Please take the entries below from the first line through the line containing "A model of the" and repeat them exactly, leaving out everything after.

** Opening Data under study block **

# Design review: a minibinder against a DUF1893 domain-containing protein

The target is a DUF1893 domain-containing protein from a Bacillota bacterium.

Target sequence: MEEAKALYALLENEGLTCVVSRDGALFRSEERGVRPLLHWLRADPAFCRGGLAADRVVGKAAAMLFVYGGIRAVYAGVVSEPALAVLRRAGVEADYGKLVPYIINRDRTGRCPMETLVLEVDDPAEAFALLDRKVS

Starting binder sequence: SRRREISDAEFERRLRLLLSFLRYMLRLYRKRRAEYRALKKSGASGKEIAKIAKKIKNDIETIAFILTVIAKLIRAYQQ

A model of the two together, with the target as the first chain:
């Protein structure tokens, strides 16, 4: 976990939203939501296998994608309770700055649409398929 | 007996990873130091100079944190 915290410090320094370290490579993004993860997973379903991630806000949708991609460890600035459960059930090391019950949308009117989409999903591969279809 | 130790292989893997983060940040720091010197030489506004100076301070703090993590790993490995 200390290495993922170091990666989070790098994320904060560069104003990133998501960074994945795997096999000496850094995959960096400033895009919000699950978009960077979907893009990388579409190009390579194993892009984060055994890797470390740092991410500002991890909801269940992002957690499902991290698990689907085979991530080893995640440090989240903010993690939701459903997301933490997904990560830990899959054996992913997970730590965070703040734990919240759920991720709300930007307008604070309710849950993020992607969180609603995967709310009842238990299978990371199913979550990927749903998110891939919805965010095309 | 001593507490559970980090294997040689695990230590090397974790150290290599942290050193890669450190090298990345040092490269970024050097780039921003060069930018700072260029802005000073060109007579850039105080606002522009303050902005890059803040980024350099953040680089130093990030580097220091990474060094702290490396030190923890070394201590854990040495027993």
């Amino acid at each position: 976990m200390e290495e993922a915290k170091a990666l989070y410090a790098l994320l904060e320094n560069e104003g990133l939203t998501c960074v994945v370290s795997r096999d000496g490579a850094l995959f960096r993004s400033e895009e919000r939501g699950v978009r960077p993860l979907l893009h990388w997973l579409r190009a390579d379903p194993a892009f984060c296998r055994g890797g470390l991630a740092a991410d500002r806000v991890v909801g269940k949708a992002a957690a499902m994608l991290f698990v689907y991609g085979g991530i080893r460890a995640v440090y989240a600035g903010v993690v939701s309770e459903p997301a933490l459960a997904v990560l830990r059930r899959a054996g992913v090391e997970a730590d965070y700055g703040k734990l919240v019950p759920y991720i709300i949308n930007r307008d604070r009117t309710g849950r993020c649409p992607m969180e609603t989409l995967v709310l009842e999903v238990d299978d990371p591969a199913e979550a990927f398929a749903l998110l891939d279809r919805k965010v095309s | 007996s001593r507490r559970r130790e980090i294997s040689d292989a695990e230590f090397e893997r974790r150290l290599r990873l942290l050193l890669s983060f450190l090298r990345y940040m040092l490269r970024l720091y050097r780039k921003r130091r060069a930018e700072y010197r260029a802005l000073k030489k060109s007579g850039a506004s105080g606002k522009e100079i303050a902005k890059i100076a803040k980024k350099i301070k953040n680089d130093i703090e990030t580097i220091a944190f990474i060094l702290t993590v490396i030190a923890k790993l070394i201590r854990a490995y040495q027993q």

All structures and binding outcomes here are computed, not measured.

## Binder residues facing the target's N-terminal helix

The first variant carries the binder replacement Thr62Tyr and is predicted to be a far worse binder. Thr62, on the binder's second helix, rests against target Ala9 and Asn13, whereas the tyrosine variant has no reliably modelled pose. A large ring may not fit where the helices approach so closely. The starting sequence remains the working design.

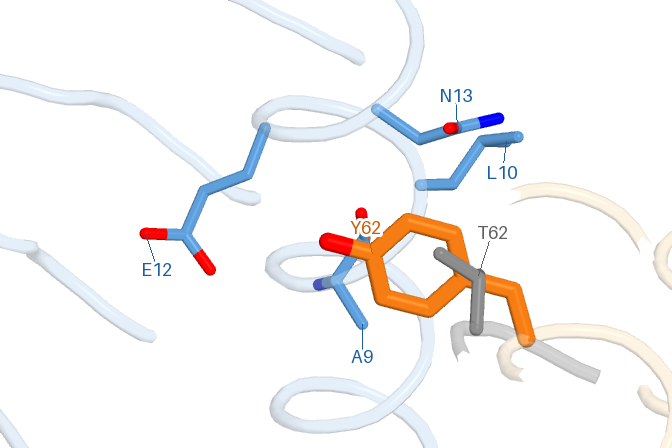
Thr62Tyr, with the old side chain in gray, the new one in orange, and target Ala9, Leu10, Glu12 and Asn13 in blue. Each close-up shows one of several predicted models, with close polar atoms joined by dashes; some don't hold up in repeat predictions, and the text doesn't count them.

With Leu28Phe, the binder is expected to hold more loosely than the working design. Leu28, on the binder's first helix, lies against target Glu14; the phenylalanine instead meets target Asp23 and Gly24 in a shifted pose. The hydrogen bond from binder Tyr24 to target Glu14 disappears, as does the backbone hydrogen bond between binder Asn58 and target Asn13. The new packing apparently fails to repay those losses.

** Closing Data under study block **

Worked solution -
# Design review: a minibinder against a DUF1893 domain-containing protein

The target is a DUF1893 domain-containing protein from a Bacillota bacterium.

Target sequence: MEEAKALYALLENEGLTCVVSRDGALFRSEERGVRPLLHWLRADPAFCRGGLAADRVVGKAAAMLFVYGGIRAVYAGVVSEPALAVLRRAGVEADYGKLVPYIINRDRTGRCPMETLVLEVDDPAEAFALLDRKVS

Starting binder sequence: SRRREISDAEFERRLRLLLSFLRYMLRLYRKRRAEYRALKKSGASGKEIAKIAKKIKNDIETIAFILTVIAKLIRAYQQ

A model of the two together, with the target as the first chain:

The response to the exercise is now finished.